_HOW TO COMPLETE THIS TASK:_
Every line from the one containing "Binder p.Phe20Leu near" to the one containing "Q: In the binder, loop" in the records below, both included, must be set down exactly, and no other line.
DATA FOR ANALYSIS Block Start
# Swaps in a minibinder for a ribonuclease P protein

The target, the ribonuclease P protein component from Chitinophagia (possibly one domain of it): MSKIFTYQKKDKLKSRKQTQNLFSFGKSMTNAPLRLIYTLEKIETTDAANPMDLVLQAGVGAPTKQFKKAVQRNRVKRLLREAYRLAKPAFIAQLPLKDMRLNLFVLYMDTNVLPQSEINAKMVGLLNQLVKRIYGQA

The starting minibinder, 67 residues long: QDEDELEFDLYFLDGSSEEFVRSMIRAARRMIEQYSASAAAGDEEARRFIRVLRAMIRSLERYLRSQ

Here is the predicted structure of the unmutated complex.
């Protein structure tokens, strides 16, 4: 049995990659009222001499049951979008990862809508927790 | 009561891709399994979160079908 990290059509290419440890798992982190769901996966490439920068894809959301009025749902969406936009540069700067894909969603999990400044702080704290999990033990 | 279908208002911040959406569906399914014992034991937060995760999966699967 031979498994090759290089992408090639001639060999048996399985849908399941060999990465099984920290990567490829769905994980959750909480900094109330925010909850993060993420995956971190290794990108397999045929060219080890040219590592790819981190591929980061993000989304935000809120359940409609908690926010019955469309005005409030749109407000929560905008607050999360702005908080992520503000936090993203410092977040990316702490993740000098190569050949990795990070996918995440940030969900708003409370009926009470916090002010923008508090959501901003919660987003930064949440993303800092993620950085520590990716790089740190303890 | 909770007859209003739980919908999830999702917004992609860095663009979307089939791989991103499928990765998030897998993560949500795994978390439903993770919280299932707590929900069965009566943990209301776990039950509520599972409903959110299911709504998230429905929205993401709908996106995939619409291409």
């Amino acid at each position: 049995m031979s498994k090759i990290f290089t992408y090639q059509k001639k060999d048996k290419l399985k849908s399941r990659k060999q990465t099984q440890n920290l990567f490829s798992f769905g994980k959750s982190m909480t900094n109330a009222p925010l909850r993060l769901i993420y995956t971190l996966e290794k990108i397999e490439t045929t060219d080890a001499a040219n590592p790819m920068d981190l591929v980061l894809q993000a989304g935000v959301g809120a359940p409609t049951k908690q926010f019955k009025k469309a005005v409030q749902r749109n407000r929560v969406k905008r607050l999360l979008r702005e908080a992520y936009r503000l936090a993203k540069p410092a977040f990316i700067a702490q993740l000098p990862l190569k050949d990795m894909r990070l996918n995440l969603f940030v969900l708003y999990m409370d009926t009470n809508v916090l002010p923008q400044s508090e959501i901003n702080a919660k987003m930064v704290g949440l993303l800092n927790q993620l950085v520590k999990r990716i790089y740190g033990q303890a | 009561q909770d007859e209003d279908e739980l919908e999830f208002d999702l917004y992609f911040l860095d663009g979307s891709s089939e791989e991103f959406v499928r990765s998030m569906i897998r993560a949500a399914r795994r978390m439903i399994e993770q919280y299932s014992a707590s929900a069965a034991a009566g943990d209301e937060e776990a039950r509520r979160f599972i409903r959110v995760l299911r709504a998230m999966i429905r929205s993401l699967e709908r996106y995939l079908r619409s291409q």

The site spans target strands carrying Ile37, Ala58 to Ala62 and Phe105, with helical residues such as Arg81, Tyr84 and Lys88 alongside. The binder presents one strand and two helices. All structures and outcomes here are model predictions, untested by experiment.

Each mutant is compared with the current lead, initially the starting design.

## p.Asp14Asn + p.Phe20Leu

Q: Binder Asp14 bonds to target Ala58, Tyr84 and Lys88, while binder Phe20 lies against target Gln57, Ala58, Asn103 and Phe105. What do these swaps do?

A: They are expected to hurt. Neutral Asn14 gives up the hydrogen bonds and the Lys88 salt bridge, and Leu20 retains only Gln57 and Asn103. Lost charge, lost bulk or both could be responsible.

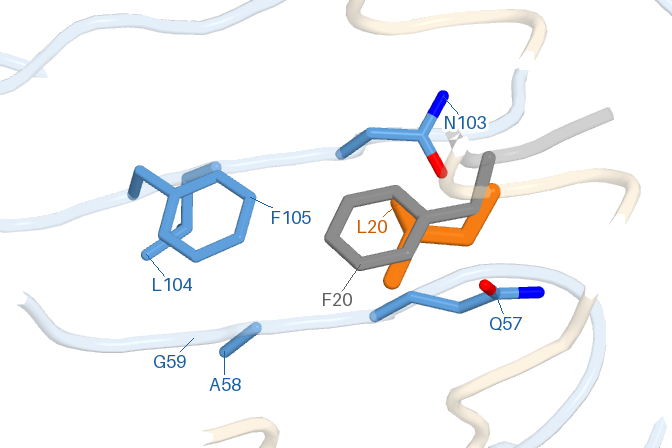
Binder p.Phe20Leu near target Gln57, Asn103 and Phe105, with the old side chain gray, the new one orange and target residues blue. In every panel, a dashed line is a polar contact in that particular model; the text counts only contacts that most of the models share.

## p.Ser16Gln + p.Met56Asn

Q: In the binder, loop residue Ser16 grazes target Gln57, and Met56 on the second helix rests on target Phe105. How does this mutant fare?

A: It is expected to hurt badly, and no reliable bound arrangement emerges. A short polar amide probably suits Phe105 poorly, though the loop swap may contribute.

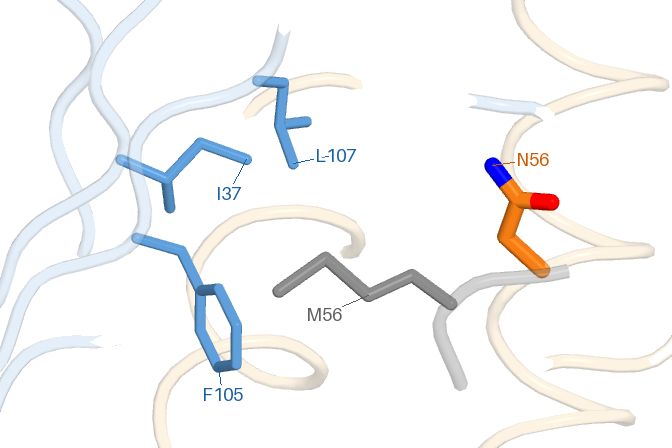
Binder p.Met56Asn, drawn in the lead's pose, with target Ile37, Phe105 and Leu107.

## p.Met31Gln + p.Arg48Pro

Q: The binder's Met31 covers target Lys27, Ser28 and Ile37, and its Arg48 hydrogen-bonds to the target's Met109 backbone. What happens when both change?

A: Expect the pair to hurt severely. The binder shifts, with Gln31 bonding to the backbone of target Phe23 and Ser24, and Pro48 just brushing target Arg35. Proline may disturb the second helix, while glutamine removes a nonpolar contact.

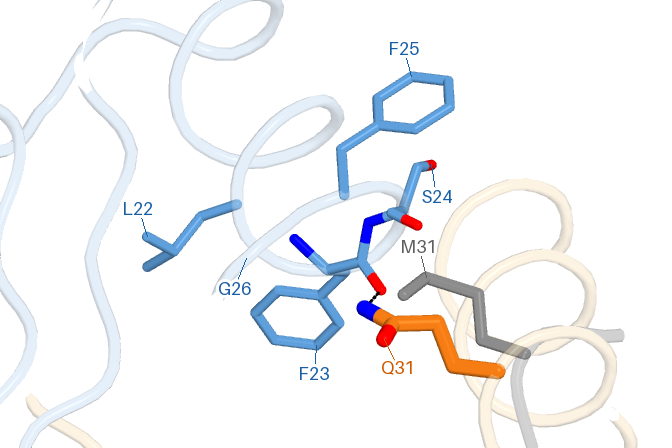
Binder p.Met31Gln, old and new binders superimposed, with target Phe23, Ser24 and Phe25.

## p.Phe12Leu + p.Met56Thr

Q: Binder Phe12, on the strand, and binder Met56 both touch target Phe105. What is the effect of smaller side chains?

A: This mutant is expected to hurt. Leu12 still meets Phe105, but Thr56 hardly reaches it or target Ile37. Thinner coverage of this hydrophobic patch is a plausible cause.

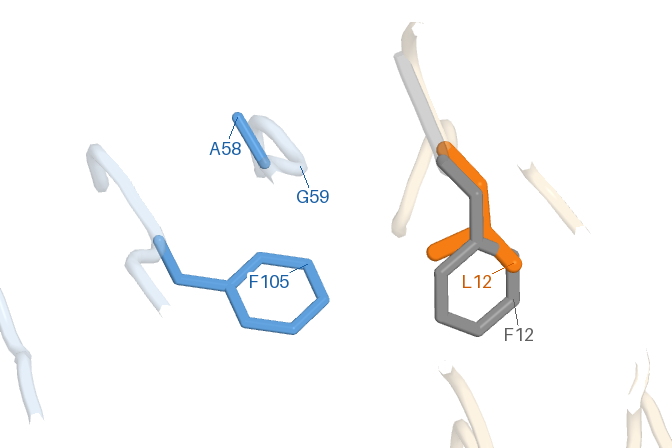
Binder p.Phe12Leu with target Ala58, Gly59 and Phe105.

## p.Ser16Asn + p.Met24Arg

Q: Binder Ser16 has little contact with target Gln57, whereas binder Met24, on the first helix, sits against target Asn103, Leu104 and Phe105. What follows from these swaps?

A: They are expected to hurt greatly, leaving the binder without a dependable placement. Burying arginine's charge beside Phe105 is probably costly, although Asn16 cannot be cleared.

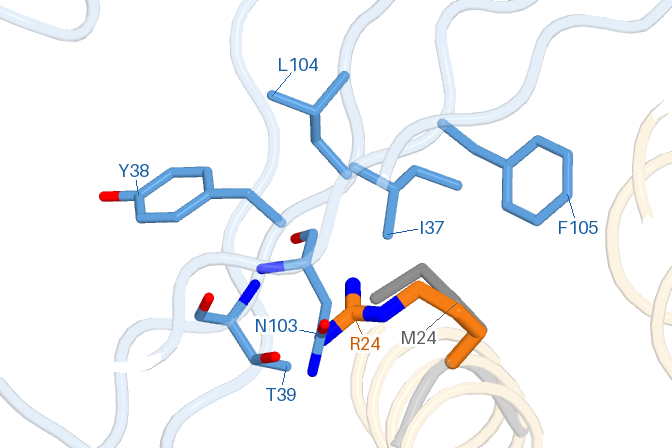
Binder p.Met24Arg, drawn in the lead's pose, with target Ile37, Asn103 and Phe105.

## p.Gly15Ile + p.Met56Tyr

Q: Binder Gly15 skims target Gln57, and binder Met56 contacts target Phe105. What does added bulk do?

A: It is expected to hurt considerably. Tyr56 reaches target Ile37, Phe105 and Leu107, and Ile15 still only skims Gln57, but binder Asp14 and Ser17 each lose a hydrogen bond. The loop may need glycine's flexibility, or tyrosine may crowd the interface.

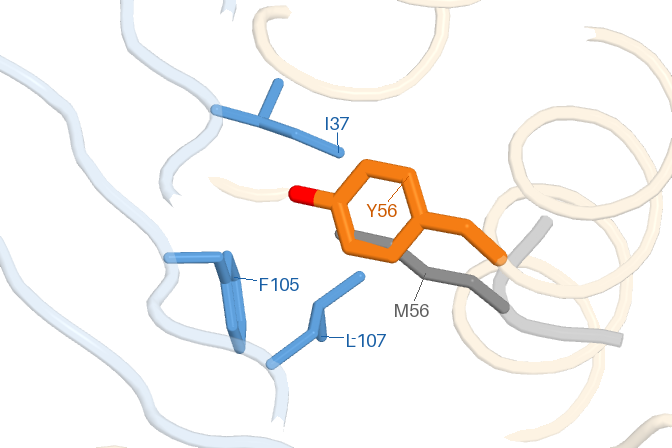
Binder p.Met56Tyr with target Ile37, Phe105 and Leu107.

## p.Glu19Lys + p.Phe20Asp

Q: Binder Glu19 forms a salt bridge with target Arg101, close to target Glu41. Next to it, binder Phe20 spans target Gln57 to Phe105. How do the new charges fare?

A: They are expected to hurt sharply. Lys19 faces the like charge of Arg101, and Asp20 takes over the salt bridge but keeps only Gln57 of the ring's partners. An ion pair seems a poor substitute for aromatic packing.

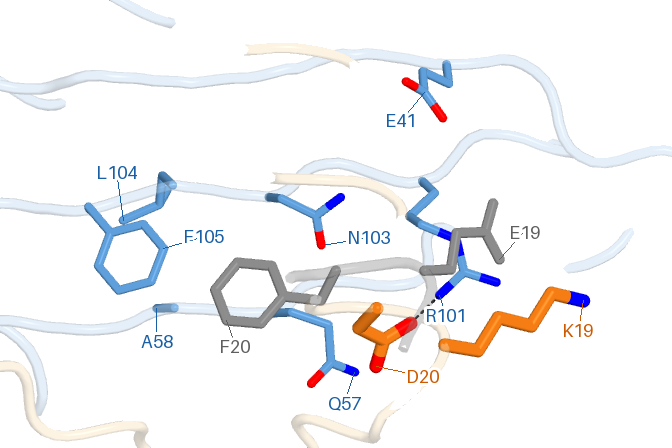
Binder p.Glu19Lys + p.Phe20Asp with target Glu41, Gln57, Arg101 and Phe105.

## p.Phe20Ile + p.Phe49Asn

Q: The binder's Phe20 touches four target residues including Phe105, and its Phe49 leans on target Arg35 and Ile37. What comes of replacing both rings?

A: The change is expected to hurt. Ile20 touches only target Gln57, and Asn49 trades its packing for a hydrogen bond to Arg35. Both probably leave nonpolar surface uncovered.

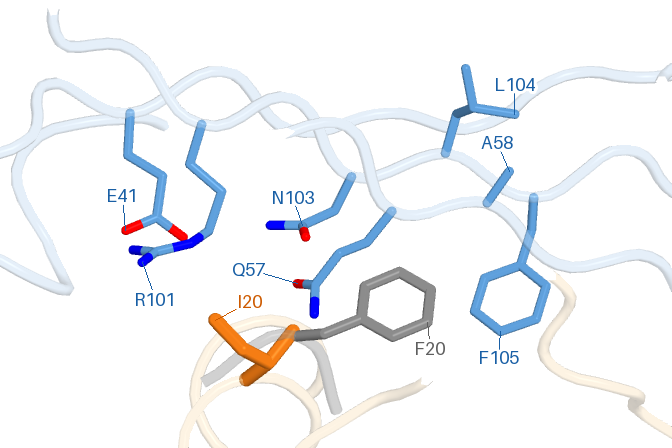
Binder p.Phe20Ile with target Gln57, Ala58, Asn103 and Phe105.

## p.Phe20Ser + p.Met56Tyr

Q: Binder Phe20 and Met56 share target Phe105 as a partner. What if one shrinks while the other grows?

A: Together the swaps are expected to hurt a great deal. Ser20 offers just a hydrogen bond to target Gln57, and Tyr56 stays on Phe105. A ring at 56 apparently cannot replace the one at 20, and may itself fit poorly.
DATA FOR ANALYSIS Block End
_SOLVED PROBLEM:_
Binder p.Phe20Leu near target Gln57, Asn103 and Phe105, with the old side chain gray, the new one orange and target residues blue. In every panel, a dashed line is a polar contact in that particular model; the text counts only contacts that most of the models share.

## p.Ser16Gln + p.Met56Asn

Q: In the binder, loop residue Ser16 grazes target Gln57, and Met56 on the second helix rests on target Phe105. How does this mutant fare?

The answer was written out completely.